While most research in cancer metabolism has focused on lactate formation (the Warburg effect), less is known about the mitochondrial pathways utilized during cell growth.  Hyperpolarized [1-13C]-pyruvate provides insight into both the Warburg effect and mitochondrial metabolism, including activity of pyruvate dehydrogenase (PDH) and pyruvate carboxylase (PC).  To combine the sensitivity of hyperpolarization with the precision of isotopomer analysis, we pre-incubated glioblastoma cells with [3-13C]-pyruvate prior to a short incubation with hyperpolarized [1-13C]-pyruvate.  Using this technique, we observed real-time accumulation of hyperpolarized, 13C-labeled lactate and bicarbonate, and determined that the latter arose from the direct activity of PDH.

Investigating the Metabolic Effects of Heart Failure Progression In Vivo Using Hyperpolarized Magnetic Resonance
Helen Jennifer Atherton¹, Michael S. Dodd¹, Carolyn A. Carr¹, Daniel J. Stuckey¹, Kieran Clarke¹, George K. Radda¹, Damian J. Tyler^1
1Physiology, Anatomy and Genetics, University of Oxford, Oxford, Oxfordshire, United Kingdom

Using hyperpolarized magnetic resonance spectroscopy (MRS), we determined in vivo the temporal metabolic changes associated with heart failure progression post myocardial infarction (MI). Two weeks post MI, PDH flux was equivalent in failing and control hearts. In contrast levels of [1-¹³C]citrate, [1-¹³C]acetyl carnitine and [5-¹³C]glutamate were reduced in infarcted hearts reflecting a perturbation in Krebs cycle metabolism. Reduced [1-¹³C]lactate was also observed post MI indicating decreased glucose uptake and/or glycolysis. This study highlights the importance of assessing metabolism at multiple time points in vivo, and demonstrates the potential of hyperpolarized MRS for investigating the metabolic effects of progressive diseases.

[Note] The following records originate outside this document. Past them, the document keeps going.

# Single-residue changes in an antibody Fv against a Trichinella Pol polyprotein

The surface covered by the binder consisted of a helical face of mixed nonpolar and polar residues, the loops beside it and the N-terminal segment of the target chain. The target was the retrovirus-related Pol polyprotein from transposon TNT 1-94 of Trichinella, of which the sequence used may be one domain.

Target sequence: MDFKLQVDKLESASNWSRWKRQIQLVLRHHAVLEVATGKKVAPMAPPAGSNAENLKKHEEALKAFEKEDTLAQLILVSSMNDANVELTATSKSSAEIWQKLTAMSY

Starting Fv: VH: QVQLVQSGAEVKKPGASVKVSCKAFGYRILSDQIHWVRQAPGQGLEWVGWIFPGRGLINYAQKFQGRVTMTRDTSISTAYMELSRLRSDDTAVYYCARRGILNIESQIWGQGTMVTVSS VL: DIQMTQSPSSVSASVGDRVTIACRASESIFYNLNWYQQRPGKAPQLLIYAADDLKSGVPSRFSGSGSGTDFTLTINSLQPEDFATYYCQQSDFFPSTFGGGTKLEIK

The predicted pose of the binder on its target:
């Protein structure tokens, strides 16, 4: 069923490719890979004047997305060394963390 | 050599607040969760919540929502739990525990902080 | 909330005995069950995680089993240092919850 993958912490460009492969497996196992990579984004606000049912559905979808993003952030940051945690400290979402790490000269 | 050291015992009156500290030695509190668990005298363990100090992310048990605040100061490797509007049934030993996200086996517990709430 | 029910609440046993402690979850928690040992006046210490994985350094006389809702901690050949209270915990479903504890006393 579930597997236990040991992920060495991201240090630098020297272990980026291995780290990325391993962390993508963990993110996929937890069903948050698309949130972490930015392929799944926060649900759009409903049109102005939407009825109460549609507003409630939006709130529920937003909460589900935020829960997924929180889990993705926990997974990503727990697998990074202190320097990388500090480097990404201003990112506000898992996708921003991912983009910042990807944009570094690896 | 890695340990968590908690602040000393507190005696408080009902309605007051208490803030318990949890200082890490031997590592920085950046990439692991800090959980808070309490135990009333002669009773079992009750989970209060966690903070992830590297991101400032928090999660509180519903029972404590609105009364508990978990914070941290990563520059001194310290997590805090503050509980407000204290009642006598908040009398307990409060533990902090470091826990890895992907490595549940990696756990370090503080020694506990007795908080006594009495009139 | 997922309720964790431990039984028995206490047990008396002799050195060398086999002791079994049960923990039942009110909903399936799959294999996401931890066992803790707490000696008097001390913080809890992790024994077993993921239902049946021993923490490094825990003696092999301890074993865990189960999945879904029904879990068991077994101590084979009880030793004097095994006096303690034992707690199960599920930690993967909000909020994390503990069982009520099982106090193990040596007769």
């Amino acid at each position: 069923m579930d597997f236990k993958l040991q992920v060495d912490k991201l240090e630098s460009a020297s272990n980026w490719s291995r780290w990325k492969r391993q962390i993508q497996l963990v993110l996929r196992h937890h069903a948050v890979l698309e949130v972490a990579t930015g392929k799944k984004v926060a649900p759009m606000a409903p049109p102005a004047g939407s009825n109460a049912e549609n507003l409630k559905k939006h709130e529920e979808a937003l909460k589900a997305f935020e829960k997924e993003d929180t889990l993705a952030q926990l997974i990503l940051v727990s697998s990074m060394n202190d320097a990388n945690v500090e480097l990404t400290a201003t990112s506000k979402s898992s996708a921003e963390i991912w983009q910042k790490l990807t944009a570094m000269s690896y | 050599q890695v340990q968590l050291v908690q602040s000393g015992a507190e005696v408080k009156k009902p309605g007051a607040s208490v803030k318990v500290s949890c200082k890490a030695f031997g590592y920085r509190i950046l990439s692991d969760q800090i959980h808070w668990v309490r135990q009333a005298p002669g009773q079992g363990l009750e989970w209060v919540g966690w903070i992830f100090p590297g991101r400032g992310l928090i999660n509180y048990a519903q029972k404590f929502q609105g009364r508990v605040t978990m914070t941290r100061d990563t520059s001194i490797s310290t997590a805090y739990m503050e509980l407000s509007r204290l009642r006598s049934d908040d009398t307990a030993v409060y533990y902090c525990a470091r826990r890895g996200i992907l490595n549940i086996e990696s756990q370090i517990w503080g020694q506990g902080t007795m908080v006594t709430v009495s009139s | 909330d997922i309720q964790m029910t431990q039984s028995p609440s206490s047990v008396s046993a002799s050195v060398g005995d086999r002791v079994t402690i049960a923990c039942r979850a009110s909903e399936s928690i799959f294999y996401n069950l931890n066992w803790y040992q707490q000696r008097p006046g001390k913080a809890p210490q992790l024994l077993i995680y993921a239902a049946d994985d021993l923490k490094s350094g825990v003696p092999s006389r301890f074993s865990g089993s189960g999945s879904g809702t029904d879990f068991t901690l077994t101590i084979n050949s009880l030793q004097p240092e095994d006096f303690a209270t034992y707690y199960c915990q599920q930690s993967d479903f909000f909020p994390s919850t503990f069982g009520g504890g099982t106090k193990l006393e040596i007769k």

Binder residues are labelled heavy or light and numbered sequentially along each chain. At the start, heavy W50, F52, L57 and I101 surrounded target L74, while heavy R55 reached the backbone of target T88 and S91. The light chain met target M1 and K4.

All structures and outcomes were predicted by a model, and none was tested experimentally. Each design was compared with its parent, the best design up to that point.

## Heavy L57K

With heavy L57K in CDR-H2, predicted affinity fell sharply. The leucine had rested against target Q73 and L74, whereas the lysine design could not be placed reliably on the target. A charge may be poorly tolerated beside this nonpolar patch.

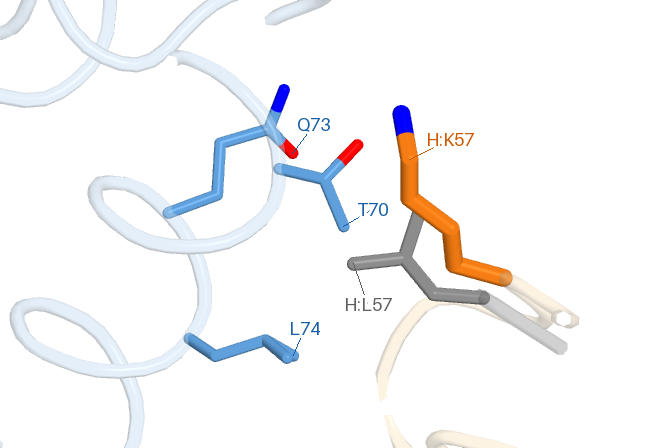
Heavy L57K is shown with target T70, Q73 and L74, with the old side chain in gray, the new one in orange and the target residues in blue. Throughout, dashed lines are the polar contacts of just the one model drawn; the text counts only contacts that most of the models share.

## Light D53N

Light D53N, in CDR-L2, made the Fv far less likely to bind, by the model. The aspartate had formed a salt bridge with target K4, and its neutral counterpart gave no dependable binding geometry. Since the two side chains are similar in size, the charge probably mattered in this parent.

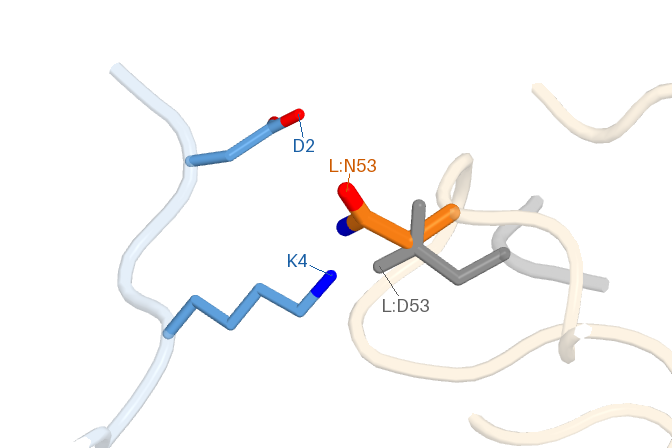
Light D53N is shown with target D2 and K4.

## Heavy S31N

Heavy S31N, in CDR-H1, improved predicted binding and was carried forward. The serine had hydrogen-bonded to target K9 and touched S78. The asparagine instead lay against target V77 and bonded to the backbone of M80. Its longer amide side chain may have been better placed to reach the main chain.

Indirect Detection of Enzymatic Processes by Hyperpolarized NMR: Temporal Information, Enhanced Spectral Resolution and Slow Spin Relaxation
Talia Harris¹, Patrick Giraudeau¹, Lucio Frydman^1
1Chemical Physics, Weizmann Institute of Science, Rehovot, Israel

The outstanding sensitivity arising from ex situ DNP has triggered high expectations concerning the in vivo monitoring of metabolism and disease. So far such gains have materialized for experiments focusing on low-γ nuclei, whose relatively long T₁s enables them to withstand the transfer from the cryogenic hyperpolarizer to the reacting centers of interest. This study demonstrates that, when suitably merged with spatially-encoded methods, also indirectly-detected ¹H NMR spectroscopy can be exploited in time-resolved hyperpolarized analyses. The principles and opportunities opened by this approach are exemplified by Choline’s phosphorylation by Choline Kinase, and by Acetylcholine’s hydrolization by Acetylcholine Esterase.